As the answer, set down the lines below from the one containing "## Around the binder's three loops" through the one containing "Q: May I ask", exactly and inclusively, and no others.

Stored items from a collection:
------

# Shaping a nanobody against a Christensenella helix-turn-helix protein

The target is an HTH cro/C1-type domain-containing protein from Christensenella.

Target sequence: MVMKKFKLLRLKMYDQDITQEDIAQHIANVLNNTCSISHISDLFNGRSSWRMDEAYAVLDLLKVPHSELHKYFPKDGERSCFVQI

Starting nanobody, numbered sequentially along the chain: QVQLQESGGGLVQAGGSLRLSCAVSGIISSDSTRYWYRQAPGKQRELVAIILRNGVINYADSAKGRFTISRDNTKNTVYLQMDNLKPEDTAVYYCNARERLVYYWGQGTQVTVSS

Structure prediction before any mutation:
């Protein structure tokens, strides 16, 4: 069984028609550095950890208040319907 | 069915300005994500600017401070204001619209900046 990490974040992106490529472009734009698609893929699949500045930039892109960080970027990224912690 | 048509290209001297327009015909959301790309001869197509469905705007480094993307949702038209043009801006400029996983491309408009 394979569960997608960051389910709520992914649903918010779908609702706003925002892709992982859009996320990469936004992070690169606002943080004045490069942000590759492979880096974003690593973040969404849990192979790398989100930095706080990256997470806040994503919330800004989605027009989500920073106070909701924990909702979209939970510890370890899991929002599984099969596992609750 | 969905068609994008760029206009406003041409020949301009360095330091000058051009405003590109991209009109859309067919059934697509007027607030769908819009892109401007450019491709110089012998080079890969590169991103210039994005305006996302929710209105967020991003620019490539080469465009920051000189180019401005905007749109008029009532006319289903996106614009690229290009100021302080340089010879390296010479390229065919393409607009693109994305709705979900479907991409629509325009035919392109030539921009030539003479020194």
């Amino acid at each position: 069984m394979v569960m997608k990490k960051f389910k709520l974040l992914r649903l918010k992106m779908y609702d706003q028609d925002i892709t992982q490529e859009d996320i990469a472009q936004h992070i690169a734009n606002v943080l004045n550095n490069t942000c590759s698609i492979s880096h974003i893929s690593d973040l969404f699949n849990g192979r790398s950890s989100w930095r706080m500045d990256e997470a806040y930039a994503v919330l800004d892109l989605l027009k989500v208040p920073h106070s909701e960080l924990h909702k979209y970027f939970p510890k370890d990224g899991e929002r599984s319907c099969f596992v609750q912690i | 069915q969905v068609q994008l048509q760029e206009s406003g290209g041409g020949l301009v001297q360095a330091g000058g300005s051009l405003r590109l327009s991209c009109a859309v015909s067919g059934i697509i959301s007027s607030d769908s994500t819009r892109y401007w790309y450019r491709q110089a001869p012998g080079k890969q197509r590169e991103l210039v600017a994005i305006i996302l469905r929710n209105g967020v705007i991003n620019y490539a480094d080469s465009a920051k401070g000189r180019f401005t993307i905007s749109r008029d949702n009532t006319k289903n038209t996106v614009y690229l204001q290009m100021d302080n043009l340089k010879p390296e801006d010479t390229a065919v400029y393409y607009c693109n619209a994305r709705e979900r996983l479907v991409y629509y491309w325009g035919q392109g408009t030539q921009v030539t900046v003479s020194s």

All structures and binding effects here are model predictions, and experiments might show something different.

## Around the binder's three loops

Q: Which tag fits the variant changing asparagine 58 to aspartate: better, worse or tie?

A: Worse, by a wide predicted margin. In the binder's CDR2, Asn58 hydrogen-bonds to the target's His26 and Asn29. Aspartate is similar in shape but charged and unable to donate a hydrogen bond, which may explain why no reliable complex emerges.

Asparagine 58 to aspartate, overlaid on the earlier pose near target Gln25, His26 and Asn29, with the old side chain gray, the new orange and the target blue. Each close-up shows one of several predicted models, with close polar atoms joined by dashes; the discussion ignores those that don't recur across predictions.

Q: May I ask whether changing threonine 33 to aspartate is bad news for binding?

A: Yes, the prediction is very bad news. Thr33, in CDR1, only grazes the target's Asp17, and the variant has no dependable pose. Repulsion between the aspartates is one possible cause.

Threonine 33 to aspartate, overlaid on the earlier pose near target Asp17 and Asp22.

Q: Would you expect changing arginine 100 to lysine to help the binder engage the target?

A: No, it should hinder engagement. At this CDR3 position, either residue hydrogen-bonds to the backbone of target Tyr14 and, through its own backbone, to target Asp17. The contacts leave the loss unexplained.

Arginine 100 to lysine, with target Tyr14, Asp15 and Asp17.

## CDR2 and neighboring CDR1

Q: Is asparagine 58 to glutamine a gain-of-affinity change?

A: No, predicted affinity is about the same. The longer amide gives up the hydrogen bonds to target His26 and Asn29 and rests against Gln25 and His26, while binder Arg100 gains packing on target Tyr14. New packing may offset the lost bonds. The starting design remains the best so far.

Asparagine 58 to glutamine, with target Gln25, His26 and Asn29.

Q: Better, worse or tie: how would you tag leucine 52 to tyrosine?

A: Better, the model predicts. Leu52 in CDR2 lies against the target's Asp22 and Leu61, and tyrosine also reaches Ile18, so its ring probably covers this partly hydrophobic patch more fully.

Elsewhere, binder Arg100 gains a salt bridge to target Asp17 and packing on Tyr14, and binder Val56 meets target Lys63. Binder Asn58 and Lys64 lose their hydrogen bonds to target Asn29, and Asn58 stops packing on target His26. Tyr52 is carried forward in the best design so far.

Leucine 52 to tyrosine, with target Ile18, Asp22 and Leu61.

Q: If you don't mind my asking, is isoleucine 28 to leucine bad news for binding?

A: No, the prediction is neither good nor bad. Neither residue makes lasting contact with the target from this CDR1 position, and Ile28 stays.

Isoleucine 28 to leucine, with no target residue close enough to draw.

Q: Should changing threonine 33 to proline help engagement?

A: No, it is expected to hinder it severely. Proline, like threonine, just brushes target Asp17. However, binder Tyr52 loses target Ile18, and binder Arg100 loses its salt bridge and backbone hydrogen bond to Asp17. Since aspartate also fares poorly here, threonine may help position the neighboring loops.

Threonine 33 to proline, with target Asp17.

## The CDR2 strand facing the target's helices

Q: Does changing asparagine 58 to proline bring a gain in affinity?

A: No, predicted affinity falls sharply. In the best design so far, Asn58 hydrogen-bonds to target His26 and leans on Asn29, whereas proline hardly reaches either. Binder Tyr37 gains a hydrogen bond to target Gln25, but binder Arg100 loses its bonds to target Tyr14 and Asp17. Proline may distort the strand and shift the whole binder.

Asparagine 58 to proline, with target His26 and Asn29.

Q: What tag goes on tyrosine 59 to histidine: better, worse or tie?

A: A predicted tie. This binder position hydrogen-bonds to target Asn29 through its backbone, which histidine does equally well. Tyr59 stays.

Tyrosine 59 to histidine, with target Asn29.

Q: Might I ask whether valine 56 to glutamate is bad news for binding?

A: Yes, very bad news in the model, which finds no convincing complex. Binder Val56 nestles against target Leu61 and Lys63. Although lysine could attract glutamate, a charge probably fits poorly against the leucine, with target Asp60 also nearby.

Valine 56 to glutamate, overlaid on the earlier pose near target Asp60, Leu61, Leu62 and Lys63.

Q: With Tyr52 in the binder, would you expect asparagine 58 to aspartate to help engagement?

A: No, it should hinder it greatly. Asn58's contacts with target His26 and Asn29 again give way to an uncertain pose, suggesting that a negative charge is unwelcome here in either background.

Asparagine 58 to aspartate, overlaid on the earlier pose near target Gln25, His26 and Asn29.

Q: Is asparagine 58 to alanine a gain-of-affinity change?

------

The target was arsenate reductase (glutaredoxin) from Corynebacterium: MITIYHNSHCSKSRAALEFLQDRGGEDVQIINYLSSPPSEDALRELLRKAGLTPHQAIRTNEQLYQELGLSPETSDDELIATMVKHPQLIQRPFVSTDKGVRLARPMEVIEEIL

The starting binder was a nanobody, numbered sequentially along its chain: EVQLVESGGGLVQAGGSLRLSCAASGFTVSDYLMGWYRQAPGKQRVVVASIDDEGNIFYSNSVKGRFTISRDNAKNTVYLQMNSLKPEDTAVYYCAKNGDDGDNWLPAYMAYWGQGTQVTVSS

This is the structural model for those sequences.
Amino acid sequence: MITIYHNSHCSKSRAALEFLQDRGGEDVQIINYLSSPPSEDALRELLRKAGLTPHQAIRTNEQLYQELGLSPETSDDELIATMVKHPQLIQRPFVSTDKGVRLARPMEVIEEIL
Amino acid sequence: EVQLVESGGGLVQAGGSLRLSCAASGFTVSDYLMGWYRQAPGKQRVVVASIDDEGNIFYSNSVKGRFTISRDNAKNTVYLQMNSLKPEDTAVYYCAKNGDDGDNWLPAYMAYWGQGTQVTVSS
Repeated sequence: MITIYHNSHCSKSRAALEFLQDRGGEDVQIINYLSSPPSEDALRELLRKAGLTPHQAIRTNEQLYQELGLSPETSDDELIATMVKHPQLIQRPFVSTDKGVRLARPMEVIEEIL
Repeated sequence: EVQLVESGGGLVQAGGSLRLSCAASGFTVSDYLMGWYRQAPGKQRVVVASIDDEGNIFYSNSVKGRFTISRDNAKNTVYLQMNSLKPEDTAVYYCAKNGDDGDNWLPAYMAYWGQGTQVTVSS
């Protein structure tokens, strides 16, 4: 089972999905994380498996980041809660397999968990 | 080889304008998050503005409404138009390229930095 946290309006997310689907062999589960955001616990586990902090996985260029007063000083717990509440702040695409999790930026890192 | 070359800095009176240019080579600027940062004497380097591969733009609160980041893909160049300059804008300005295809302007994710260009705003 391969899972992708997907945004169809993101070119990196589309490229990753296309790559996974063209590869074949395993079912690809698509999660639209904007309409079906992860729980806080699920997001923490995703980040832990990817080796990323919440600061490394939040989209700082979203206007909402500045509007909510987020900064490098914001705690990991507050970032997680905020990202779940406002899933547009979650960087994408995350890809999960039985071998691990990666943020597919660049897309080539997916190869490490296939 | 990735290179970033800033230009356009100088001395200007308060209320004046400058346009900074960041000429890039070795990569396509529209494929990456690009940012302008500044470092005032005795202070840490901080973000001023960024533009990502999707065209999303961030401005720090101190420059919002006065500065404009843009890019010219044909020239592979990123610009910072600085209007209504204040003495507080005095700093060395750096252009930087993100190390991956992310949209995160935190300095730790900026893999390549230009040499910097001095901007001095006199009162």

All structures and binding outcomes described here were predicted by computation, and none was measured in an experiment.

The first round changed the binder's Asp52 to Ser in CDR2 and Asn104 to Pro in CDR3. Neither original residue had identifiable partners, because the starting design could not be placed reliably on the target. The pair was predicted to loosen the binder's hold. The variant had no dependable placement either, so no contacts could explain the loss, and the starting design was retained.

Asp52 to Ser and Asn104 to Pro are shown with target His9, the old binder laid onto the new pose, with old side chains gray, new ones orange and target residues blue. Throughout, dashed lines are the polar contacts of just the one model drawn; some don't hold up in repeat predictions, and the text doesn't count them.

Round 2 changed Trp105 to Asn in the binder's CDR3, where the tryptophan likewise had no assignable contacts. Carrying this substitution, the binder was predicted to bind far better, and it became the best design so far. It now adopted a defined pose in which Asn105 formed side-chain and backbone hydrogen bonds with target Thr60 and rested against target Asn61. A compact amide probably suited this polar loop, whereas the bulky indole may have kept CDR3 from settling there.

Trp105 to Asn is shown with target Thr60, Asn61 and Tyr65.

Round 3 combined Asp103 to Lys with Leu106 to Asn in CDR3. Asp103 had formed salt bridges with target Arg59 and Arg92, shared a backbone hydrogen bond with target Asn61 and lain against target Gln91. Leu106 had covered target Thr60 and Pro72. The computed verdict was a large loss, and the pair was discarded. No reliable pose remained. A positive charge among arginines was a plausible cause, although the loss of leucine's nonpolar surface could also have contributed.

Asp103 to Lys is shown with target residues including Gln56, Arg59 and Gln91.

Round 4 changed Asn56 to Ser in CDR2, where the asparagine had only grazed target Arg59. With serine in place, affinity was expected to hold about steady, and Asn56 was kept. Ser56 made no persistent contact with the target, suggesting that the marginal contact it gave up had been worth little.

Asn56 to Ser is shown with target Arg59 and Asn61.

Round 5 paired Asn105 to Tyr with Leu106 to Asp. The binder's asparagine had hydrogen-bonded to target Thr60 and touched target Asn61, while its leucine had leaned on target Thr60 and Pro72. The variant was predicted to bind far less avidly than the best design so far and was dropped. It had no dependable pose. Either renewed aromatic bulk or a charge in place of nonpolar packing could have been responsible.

------

● **RESULT**:
## Around the binder's three loops

Q: Which tag fits the variant changing asparagine 58 to aspartate: better, worse or tie?

A: Worse, by a wide predicted margin. In the binder's CDR2, Asn58 hydrogen-bonds to the target's His26 and Asn29. Aspartate is similar in shape but charged and unable to donate a hydrogen bond, which may explain why no reliable complex emerges.

Asparagine 58 to aspartate, overlaid on the earlier pose near target Gln25, His26 and Asn29, with the old side chain gray, the new orange and the target blue. Each close-up shows one of several predicted models, with close polar atoms joined by dashes; the discussion ignores those that don't recur across predictions.

Q: May I ask whether changing threonine 33 to aspartate is bad news for binding?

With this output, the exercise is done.